By: Tom Precious
A major equine drug infraction case, which led to the revocation of a Standardbred trainer’s license, has been overturned by a New York state appeals court.
The Appellate Division of New York State Supreme Court’s Third Department found in favor of Luis Pena, a top Standardbred trainer who was accused by New York regulators more than four years ago of 1,719 different equine drug violations involving more than 700 races. Pena was slapped with a three-year suspension and $343,000 in fines.
But the Albany-based appeals court, in a Nov. 3 decision, said veterinary records used by Gaming Commission investigators in the case against Pena were insufficient to prove he had violated the state’s drug rules.
The case was closely watched in the industry because of the reliance on record-keeping, and not actual drug tests, to revoke a license of a trainer.
The 4-1 ruling permits Pena, a major trainer at Meadowlands who has done extensive work at New York racetracks, to continue to work in New York. A court had previously issued a stay that allowed him to train horses in the state while the legal case went through the system.
In writing for the majority, Justice Eugene P. Devine noted that all random drug tests performed on Pena’s horses came back negative. The New York Racing and Wagering Board, the predecessor agency to the current Gaming Commission, “nevertheless obtained veterinary records insinuating that (Pena) ran afoul of the rule with regard to multiple substances in the lead-up to hundreds of harness races run between January 2010 and April 2012,” the judge wrote.
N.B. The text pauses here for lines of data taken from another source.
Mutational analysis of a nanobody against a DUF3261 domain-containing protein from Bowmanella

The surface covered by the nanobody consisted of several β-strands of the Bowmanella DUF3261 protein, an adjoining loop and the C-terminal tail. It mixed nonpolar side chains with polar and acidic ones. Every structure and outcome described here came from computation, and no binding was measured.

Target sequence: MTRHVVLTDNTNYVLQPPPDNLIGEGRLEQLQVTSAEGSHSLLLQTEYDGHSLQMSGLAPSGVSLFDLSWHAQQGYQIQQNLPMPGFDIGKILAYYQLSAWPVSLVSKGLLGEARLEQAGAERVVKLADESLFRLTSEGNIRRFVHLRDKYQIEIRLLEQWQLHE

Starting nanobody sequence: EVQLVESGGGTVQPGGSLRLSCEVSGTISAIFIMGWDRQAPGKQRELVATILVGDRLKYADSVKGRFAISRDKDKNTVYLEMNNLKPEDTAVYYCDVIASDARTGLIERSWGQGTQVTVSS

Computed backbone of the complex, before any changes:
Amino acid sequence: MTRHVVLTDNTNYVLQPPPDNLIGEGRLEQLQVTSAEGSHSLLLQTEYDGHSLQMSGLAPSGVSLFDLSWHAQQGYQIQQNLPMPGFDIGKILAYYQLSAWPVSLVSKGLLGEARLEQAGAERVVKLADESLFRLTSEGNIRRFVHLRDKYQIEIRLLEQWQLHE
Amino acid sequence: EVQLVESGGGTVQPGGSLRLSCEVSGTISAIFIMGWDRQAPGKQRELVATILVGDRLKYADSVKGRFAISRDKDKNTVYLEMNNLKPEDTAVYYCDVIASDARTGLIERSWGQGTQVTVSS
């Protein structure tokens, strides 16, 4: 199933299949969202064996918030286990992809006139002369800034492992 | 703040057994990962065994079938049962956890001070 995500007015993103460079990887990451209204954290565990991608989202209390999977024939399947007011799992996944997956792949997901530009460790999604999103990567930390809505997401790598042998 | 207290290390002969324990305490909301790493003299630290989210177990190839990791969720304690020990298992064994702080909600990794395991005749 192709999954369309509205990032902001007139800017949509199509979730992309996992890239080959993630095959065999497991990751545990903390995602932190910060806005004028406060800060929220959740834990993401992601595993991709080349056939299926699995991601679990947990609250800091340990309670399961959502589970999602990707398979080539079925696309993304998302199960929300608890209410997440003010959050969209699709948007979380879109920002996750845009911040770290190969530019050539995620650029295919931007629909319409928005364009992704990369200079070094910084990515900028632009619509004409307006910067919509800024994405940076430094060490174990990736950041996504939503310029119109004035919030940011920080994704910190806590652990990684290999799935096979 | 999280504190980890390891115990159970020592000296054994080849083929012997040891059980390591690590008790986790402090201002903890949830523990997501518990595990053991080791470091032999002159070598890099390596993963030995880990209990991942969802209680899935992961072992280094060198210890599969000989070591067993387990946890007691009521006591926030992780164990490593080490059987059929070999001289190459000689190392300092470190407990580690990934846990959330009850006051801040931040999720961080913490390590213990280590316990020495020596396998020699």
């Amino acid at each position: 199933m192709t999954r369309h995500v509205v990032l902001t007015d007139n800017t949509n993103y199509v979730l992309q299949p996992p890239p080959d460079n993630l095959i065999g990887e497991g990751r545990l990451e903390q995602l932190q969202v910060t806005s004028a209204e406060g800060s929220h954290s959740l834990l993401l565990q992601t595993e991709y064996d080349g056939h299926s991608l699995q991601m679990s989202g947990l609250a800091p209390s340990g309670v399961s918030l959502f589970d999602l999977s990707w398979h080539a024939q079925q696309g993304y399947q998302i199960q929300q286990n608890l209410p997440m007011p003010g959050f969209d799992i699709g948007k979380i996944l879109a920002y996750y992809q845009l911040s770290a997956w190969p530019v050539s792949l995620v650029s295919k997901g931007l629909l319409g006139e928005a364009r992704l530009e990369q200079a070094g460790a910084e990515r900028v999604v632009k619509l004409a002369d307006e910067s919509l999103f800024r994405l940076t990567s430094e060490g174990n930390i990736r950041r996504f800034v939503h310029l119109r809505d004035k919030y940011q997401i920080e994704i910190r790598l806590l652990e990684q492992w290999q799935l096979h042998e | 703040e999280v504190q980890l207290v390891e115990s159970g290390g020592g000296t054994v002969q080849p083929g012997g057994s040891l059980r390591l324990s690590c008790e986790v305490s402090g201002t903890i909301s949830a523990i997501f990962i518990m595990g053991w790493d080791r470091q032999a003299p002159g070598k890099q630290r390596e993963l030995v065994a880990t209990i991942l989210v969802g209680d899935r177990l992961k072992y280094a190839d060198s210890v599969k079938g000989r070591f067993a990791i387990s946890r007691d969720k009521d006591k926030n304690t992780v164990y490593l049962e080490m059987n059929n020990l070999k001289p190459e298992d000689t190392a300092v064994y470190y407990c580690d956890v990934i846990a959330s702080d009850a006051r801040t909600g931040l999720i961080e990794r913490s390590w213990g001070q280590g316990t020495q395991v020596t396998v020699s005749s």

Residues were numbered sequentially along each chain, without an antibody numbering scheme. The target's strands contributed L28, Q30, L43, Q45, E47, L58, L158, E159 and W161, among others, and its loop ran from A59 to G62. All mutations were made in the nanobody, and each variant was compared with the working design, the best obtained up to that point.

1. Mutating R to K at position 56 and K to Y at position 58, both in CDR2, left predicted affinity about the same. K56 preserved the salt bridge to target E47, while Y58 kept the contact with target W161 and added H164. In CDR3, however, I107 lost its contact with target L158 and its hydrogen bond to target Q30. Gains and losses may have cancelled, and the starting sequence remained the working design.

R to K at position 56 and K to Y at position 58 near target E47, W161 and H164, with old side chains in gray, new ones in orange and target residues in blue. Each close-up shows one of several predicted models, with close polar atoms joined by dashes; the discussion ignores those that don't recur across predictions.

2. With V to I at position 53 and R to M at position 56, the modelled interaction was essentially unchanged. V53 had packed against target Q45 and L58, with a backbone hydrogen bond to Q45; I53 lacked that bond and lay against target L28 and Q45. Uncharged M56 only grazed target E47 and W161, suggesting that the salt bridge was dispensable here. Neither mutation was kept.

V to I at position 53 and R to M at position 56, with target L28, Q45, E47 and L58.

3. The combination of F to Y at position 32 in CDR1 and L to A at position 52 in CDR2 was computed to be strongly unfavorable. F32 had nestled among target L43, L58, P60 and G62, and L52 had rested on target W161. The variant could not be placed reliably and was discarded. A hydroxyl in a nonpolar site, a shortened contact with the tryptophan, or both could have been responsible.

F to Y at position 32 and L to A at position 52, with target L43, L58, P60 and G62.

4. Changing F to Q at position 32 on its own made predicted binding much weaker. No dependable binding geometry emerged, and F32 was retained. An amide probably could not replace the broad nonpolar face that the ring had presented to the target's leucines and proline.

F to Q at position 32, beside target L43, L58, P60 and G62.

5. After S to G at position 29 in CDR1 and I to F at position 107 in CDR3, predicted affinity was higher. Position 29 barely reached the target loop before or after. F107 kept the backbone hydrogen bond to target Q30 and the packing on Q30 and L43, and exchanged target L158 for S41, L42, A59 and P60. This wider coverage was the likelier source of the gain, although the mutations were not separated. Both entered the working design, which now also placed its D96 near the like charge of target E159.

He noted that the hearing officer who ran the case that led to the revocation “focused in significant part” on the admissibility of veterinary records to determine drug violations had taken place.
Those veterinary records, though, had “sparse” information on them, and the court was unconvinced that dates written on those documents proved that those were the dates when drug treatments were actually provided. As such, the records “lacked ‘substantial probative evidentiary evidence” on the key issue: whether drugs were administered to horses within a banned period of 96 hours prior to a race. The court said the Gaming Commission’s investigators used speculation by “simply relying on custom that the records gave the dates of treatment, but made no effort to grapple with the affirmative statement of the (veterinary) practice that such was not the case,” the judge wrote.
In the sole dissent, Justice William E. McCarthy noted, in a footnote, that two different veterinary records were relied upon by investigators: one showing chronological history veterinary care provided each horse and the second were for billing purposes, including dates and prices for treatments provided.
“The proof relevant to the interpretation of the veterinary records consisted of expert proof regarding the customary practice of veterinarians, the records themselves and the proof regarding (Pena’s) admissions regarding veterinary treatment,” the judge wrote. He noted a phone conversation between a state investigator and Pena would lead “a reasonable mind” to conclude pre-race drug violations had occurred.
The gaming commission last year slapped Pena with the three-year suspension and a fine of $200 apiece for the more than 1,700 equine drug violations, including pre-race bans involving hormones, steroids, and clenbuterol. Regulators said the infractions occurred between January 2010 and April 2012 at several New York racetracks, including Empire Casino at Yonkers Raceway, Saratoga Casino & Raceway, and Tioga Downs.
A state Gaming Commission spokesman said the decision is being reviewed.